Piroschka van de Wouw | Reuters
The Groeningen film – co-directed by his partner Charlote Vandermeersch, but that does not improve things; she is from the other’s sect and already wrote the script for Alabama Monroe– She wants to be beautiful too. It begins in a mountain village, with two children who grow up together, while a female voice-over recites a few paragraphs whose unusual kitsch would make Paulo Coelho pornographic. The years go by, the boys grow up and the insulting absence of neurons in the film also progresses appropriately.
The film wants to talk to you about conflictive relationships with parents, about the sacrosanct importance of friendship. But listening to the intellectual level of the conversations of the two stupid protagonists, I miss Forrest Gump. Or Captain Tan and Valentina. Dialogues of sea breams rocked by a soundtrack like country north american spot of beers, when the story is about anthropological purity and talks about the importance of the roots or the preservation of the Italian dialect spoken in the Alps. The crescendo of this crime lasts almost two and a half hours.
At a specific moment, one of the two colleagues -the one who is a bit of an urbanite, played by the excellent actor Luca Marinelli; the other is a hermit – decides to reinvent himself in India. In the next shot he appears in a taxi with a Buddha stuck on the windshield. Like a spring, several very good sense spectators jumped up and left the room, knocked out. I stayed until the denouement, the aurora borealis, because of the curiosity to see how far foolishness is capable of reaching in images and words without it rising to the point where the screen burns like the bush of Moses.
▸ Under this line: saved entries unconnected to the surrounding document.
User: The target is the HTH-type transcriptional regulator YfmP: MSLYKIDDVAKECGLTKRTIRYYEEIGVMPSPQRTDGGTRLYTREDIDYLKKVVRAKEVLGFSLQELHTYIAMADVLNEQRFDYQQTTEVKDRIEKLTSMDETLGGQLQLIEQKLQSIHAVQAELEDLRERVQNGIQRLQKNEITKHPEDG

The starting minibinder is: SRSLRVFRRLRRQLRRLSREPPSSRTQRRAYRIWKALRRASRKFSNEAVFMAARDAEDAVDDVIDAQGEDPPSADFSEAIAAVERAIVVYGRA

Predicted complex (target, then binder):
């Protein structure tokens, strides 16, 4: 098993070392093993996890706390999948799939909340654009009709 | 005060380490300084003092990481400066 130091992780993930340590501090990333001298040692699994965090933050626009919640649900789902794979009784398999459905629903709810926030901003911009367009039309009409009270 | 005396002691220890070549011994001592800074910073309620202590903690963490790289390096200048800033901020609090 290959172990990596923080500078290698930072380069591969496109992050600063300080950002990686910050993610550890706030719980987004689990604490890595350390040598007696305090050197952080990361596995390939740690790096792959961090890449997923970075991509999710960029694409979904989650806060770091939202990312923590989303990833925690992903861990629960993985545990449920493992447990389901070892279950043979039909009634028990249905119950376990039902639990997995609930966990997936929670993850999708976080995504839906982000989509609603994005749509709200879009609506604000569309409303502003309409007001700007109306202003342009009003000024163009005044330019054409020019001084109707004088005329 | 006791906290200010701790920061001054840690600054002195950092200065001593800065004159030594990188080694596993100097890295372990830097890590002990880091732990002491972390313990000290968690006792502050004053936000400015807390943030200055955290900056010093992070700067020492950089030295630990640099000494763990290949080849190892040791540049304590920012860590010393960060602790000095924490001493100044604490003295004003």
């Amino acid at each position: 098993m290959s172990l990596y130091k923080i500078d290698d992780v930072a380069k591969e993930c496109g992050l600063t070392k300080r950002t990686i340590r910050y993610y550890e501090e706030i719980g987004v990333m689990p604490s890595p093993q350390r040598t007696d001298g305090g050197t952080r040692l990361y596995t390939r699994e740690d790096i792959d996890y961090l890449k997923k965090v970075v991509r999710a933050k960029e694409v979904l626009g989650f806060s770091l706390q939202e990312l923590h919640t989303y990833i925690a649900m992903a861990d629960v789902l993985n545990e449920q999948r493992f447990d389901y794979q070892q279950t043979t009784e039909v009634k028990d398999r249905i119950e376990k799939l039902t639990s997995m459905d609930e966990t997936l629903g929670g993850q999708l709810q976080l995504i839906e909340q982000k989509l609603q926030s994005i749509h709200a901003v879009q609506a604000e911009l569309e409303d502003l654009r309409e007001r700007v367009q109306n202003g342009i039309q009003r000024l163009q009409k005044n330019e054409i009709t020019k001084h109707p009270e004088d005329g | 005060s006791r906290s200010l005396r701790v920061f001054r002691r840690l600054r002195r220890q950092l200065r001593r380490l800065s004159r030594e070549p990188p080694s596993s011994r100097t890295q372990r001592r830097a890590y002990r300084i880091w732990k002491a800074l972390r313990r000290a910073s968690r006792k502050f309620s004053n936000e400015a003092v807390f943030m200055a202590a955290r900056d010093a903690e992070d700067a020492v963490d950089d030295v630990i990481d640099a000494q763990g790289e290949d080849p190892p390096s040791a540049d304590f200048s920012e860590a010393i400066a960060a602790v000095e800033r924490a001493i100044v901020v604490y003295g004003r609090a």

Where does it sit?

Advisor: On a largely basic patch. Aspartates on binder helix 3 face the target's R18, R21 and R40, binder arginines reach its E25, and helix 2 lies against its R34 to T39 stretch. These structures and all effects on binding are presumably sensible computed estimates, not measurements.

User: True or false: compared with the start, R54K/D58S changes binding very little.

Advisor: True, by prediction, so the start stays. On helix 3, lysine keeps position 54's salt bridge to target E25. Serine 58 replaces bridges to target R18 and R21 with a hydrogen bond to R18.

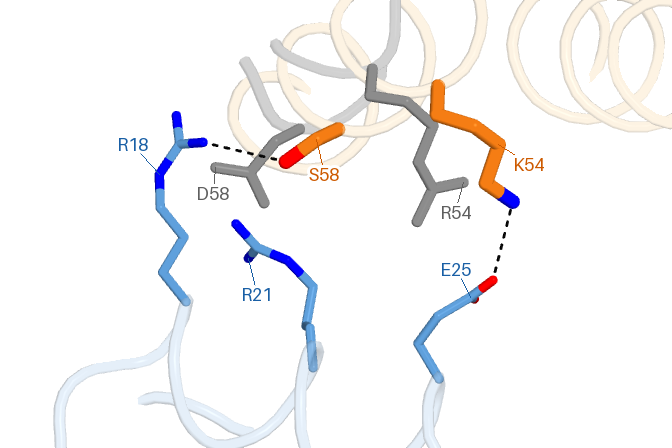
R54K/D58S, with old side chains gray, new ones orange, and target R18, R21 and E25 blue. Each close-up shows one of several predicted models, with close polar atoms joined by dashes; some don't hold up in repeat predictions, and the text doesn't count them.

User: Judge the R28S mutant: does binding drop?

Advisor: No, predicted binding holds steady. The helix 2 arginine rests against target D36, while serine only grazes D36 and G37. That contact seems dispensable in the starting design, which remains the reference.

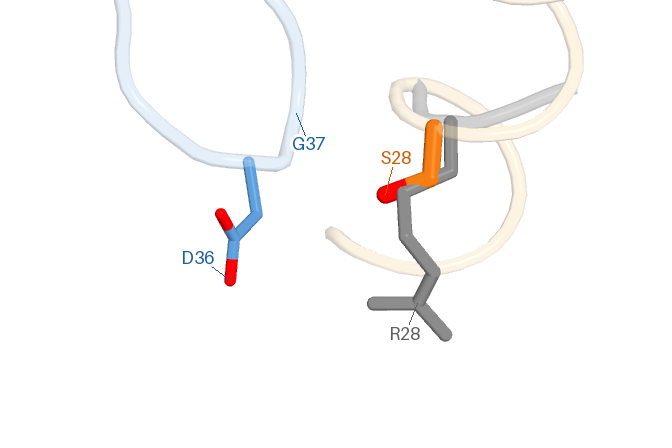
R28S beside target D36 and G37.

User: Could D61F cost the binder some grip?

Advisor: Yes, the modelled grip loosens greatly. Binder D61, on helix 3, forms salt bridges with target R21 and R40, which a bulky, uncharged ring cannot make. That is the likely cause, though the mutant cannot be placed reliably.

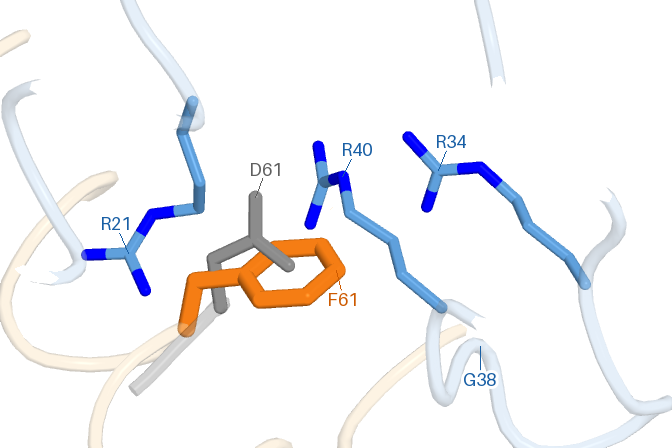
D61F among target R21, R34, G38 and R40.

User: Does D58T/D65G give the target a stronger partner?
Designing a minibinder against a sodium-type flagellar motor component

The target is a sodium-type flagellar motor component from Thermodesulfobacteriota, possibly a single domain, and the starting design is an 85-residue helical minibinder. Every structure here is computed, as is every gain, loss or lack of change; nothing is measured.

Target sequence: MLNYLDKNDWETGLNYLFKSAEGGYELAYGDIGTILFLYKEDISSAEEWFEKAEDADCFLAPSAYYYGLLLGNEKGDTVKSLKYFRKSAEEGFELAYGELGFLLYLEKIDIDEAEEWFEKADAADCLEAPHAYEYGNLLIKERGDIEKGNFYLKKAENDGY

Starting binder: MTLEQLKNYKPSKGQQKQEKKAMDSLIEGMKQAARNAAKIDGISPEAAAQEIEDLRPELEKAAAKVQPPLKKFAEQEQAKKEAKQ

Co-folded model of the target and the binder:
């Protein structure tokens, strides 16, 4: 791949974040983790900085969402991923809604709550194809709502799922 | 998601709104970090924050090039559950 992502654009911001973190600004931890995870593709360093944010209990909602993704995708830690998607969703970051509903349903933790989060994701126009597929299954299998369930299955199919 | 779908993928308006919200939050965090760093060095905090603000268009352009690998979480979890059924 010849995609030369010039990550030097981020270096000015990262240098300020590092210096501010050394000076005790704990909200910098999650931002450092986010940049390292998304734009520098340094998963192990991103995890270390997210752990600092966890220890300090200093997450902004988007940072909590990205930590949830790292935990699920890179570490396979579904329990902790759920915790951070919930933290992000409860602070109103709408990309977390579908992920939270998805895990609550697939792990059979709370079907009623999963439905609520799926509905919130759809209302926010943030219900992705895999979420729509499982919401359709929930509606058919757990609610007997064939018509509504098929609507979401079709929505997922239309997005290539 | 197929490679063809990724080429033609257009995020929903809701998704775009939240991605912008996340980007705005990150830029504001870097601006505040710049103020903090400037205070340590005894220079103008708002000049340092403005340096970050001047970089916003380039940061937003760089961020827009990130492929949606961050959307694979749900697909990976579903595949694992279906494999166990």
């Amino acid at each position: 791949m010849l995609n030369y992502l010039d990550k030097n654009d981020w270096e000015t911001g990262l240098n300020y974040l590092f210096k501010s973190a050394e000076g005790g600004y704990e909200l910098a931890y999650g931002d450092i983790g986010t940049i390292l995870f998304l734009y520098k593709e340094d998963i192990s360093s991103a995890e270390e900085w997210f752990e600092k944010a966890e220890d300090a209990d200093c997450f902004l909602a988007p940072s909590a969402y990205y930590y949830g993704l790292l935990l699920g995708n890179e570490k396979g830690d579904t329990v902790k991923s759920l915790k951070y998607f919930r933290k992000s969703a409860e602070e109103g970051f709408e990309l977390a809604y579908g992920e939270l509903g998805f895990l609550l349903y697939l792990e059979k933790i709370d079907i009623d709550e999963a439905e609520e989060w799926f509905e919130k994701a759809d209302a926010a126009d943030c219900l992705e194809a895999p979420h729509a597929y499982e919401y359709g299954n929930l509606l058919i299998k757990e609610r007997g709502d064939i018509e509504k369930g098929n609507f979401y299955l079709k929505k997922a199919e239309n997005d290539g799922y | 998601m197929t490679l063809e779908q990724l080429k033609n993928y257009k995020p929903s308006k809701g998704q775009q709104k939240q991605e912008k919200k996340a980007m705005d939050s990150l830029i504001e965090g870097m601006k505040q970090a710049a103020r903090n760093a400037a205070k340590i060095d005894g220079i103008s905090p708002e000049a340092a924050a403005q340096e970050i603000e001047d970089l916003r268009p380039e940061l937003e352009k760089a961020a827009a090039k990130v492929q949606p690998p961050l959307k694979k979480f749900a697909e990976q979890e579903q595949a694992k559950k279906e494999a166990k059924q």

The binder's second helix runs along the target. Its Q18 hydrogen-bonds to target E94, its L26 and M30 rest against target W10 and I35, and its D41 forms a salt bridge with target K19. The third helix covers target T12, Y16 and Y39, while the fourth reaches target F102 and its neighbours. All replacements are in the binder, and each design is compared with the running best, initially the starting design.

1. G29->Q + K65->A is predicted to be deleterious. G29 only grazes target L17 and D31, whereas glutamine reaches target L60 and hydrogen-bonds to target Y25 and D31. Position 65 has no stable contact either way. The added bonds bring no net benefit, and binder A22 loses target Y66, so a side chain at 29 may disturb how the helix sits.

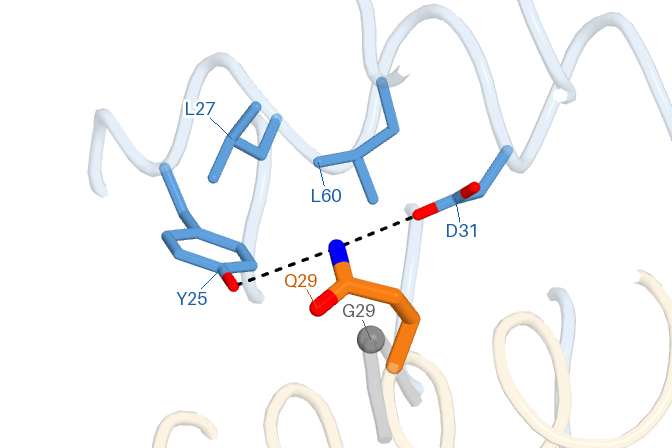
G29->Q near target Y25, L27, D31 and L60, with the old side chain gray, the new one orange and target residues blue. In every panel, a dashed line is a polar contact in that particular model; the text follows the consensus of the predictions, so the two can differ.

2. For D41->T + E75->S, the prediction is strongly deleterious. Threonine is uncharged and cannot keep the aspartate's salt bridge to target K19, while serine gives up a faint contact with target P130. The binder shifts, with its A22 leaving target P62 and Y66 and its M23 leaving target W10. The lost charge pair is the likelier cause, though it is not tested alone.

At least I found some satisfaction when, over the silence of the closing credits, someone yelled, “What a joke this is!”
It’s the market, man. And Cannes demonstrates -with mindless selections like the one from The eight mountains– that above art is business. Perhaps in the fifth book of his memoirs, the head of all this, Thierry Frèmaux, whose autobiographical texts are really juicy, highly recommended, will clarify for us how we ended up one night in May 2022 watching at dawn in a film that aspires to La Palma Gold to two sea breams pretending to speak -or whisper- on the top of the Alps, with a very mumblecorewhich remains as well as of greater bovine spirituality.